Scrase Law Employment Solicitors

Redundancy dismissal of a part-time employee was unfair

The Employment Appeal Tribunal has upheld a decision that an employee who returned from maternity leave on a part-time basis, and was then dismissed by reason of redundancy, had been unfairly dismissed and subjected to indirect sex discrimination.  However, the question of whether a remark made about the pregnancy by a manager amounted to harassment and direct discrimination was remitted back to the Tribunal.

Ms L was employed as an engineer in the Connectivity Operations (ConOps) team of the Company.  She took maternity leave beginning in 2012, during which she made a request for flexible working.  On her return, she worked four days a week from 9 a.m. to 5 p.m.  She needed to leave work at 5 p.m. each day to collect her daughter from nursery.

In 2104, she told her line manager that she was pregnant.  When her line manager told the Connectivity Manager, Mr T, he made the comment “Oh f***, she’s pregnant”.  Ms L was unaware of the comment at the time but was told about it during the subsequent redundancy process.

During 2014, it became necessary for Ms L to carry out some duties after 5 p.m., but her line manager agreed that she could complete those duties from home.  When her line manager was absent, however, Mr T refused the same flexibility.

In late 2014, Mr T proposed a reorganisation of the department to reduce the number of employees in the team and create roles of ConOps Manager and ConOps Engineer.  Ms L was not successful in her application for the Manager role.  She did not apply for the Engineer role, although it was similar to her existing role, as there was an emphasis on the duties that had to be carried out after 5 p.m.  There was no other suitable vacancy and Ms L was dismissed by reason of redundancy.

The EAT found that the Tribunal at first instance had not made enough findings about the impact on Ms L of the remark made by Mr T about her pregnancy and so sent the question as to whether that amounted to direct discrimination and harassment back to the Tribunal to consider.

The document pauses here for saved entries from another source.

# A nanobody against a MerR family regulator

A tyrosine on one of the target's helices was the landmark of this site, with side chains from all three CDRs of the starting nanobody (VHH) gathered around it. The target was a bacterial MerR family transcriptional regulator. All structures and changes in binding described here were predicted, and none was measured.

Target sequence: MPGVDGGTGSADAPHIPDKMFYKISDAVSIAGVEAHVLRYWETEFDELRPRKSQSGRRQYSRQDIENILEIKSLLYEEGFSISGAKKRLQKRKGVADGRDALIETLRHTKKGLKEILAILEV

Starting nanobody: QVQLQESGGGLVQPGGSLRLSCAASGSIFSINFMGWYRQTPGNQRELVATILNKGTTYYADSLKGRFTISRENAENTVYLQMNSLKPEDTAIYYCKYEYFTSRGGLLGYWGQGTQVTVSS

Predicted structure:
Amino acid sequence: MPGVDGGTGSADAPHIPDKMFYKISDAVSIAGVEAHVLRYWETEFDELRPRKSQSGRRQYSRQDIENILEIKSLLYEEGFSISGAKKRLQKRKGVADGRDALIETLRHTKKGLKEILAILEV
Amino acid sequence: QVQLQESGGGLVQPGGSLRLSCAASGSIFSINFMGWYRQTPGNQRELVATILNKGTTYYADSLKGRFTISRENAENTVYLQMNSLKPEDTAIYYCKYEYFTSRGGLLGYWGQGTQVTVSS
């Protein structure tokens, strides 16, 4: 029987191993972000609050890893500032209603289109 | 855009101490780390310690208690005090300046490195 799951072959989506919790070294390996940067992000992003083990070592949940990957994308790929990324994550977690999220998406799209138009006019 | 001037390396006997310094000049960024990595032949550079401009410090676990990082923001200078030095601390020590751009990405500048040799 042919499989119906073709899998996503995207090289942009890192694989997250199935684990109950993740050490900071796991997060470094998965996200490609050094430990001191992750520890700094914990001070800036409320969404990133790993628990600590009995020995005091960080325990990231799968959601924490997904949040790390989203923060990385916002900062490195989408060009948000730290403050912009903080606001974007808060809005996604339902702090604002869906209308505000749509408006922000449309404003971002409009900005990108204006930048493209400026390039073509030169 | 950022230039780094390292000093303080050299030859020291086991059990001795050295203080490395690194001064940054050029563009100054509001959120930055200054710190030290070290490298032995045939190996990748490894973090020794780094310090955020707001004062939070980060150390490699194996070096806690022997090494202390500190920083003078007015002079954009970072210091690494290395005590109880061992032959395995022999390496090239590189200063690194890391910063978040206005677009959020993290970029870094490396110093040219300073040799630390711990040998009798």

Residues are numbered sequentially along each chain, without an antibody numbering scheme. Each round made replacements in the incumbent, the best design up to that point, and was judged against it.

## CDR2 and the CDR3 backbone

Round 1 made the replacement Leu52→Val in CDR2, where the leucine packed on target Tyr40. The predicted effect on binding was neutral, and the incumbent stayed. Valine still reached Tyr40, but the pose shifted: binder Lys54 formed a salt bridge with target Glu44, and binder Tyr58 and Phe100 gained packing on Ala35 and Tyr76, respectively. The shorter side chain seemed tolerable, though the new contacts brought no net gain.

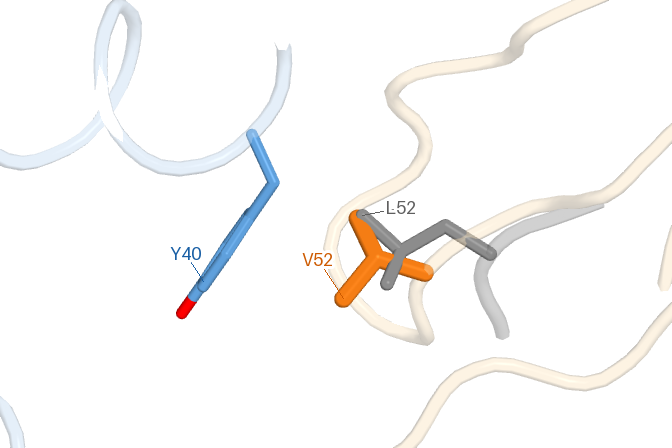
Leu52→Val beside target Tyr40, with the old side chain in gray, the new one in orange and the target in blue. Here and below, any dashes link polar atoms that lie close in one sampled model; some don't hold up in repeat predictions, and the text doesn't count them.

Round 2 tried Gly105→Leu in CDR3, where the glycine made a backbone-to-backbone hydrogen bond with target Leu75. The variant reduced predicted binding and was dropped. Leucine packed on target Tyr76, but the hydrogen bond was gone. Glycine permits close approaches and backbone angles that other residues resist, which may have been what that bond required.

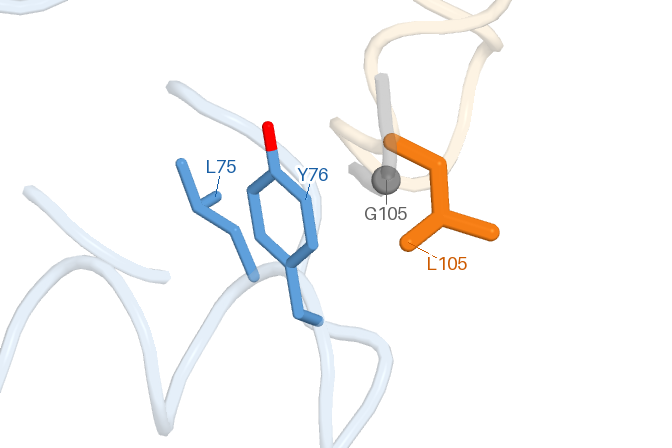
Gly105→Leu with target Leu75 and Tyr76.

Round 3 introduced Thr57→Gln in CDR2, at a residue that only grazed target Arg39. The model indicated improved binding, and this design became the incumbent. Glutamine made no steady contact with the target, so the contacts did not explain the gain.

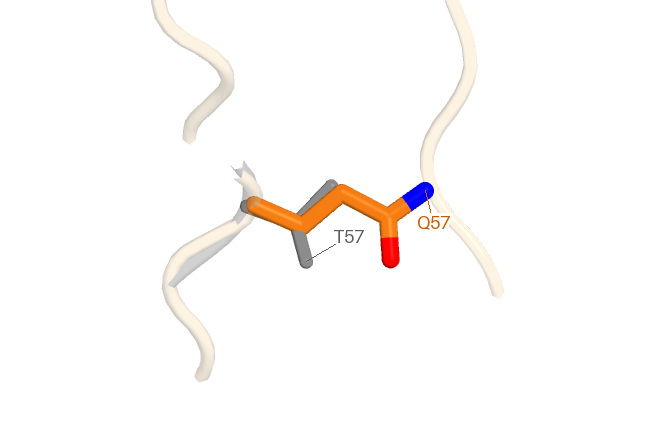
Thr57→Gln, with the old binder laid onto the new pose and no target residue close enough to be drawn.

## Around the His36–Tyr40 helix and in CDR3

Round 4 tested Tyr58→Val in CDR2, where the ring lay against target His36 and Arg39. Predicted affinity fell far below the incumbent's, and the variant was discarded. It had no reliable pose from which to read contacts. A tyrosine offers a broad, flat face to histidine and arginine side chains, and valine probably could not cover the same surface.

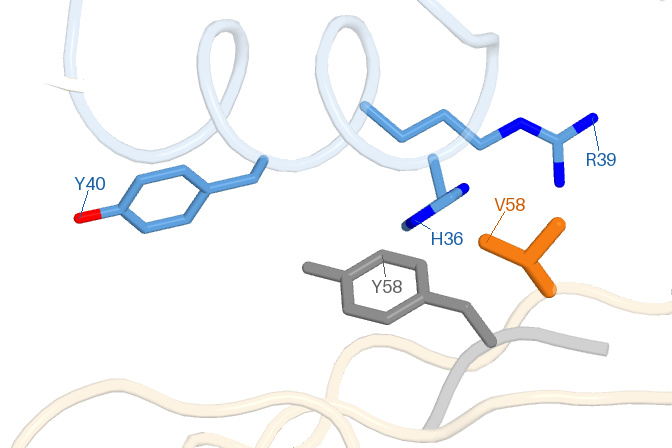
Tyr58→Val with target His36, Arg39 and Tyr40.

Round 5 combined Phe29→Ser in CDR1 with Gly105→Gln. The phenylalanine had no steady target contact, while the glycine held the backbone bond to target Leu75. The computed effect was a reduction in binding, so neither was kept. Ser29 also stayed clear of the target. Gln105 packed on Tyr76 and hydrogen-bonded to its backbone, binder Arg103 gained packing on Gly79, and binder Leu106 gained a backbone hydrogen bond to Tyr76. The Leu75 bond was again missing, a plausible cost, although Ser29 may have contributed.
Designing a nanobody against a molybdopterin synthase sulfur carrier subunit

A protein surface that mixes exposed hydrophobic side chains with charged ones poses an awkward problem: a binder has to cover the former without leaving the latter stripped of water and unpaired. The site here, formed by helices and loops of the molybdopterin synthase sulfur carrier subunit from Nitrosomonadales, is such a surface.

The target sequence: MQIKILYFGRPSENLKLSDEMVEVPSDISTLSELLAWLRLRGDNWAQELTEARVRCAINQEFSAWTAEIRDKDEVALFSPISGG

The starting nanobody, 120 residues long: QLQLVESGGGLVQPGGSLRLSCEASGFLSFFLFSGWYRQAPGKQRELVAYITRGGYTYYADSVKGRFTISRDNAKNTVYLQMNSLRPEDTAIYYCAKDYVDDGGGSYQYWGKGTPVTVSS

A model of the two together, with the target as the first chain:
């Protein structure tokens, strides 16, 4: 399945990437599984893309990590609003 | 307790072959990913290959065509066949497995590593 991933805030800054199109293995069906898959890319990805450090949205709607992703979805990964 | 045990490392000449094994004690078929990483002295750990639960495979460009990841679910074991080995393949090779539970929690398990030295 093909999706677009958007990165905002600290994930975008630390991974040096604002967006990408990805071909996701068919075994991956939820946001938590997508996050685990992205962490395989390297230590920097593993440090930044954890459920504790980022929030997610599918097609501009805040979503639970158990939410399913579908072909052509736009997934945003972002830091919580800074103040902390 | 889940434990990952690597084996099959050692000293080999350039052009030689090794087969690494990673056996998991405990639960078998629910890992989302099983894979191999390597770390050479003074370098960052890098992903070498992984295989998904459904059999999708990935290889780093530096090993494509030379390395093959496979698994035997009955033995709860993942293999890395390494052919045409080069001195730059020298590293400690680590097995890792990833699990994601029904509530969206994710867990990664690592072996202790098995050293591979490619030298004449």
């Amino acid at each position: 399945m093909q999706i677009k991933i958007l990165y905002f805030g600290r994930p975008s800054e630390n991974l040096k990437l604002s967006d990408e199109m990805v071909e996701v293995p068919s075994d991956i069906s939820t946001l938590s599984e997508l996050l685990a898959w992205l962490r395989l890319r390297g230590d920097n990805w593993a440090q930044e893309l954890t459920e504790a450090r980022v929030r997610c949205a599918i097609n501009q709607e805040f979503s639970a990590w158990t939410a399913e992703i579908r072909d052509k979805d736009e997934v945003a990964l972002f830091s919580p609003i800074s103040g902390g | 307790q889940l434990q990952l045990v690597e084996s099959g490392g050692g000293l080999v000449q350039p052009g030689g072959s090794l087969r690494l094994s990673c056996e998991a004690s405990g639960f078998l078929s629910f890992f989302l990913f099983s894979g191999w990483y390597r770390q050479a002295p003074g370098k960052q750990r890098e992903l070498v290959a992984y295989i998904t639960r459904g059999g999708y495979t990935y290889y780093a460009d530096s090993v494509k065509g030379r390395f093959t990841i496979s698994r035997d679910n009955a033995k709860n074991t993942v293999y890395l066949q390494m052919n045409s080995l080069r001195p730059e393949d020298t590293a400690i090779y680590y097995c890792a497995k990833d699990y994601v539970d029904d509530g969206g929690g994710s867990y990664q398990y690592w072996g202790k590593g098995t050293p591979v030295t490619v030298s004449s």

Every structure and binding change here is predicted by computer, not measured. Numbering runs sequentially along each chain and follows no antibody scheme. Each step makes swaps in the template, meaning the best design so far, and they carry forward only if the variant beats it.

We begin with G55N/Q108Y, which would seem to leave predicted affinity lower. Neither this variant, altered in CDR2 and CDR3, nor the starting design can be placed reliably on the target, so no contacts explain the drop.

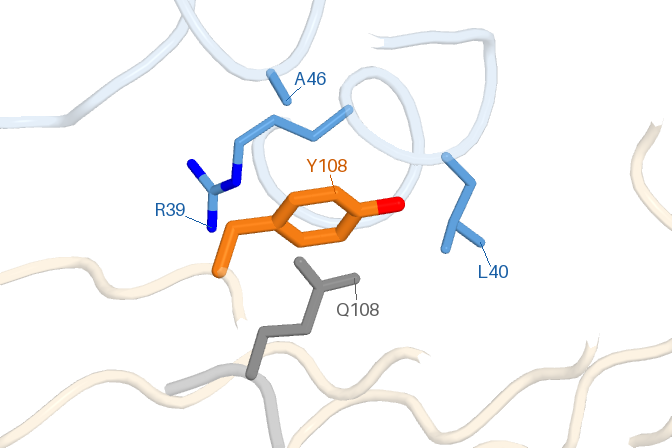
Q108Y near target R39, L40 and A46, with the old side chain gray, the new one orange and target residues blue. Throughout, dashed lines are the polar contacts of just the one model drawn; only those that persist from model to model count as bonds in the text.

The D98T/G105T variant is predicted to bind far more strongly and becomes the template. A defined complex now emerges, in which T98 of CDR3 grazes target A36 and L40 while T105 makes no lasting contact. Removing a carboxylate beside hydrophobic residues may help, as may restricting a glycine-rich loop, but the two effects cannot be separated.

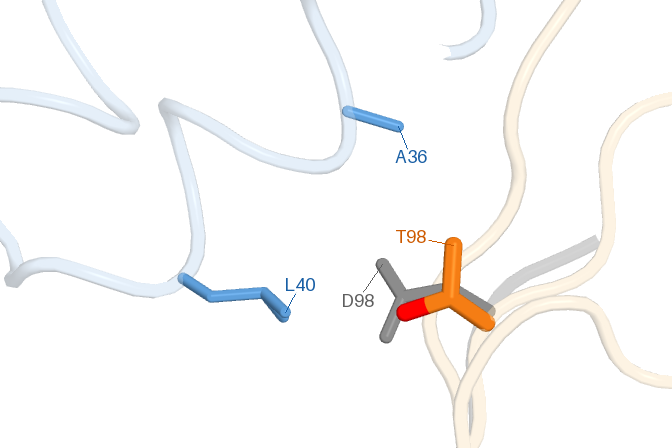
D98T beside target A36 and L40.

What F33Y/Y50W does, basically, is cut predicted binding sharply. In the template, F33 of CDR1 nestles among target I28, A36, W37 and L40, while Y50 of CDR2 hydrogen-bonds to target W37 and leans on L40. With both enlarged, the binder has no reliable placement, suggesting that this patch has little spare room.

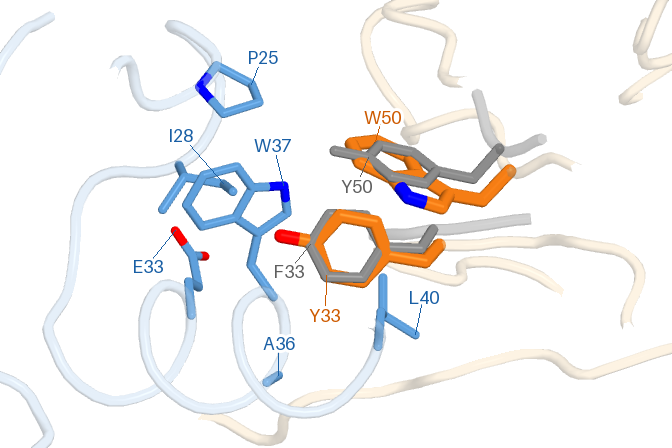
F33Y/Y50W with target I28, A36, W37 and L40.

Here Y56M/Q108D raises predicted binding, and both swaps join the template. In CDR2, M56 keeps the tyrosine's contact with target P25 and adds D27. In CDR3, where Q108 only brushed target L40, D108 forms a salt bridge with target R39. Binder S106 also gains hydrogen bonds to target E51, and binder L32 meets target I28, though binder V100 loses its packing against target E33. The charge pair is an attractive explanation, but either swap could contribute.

However, it found that Ms L had shown a concern for a 5 p.m. finish and this had been accommodated by her line manager in the past.  The fact that the new Engineer role had requirements to work after 5 p.m. and to do so at the workplace, rather than at home, placed women and Ms L in particular at a disadvantage.  This was one of the reasons she had not applied for the new role.  This was not justified because there were alternative ways of doing the work remotely.  As the new role was only unsuitable because of an indirectly discriminatory requirement, this made the dismissal unfair.

Comment

The redundancy process that had been carried out was not a sham to get rid of Ms L, and was open to a reasonable employer to follow in the circumstances.  However, this case underlines the importance for employers to consider carefully the working requirements of alternative roles that may be available to avoid redundancy.  Requirements to work after the end of work hours and to carry out those duties from the workplace are more likely to disadvantage women because of childcare responsibilities.  If those requirements are tainted by discrimination, this in itself can render a dismissal unfair even if the employee does not apply for the new role.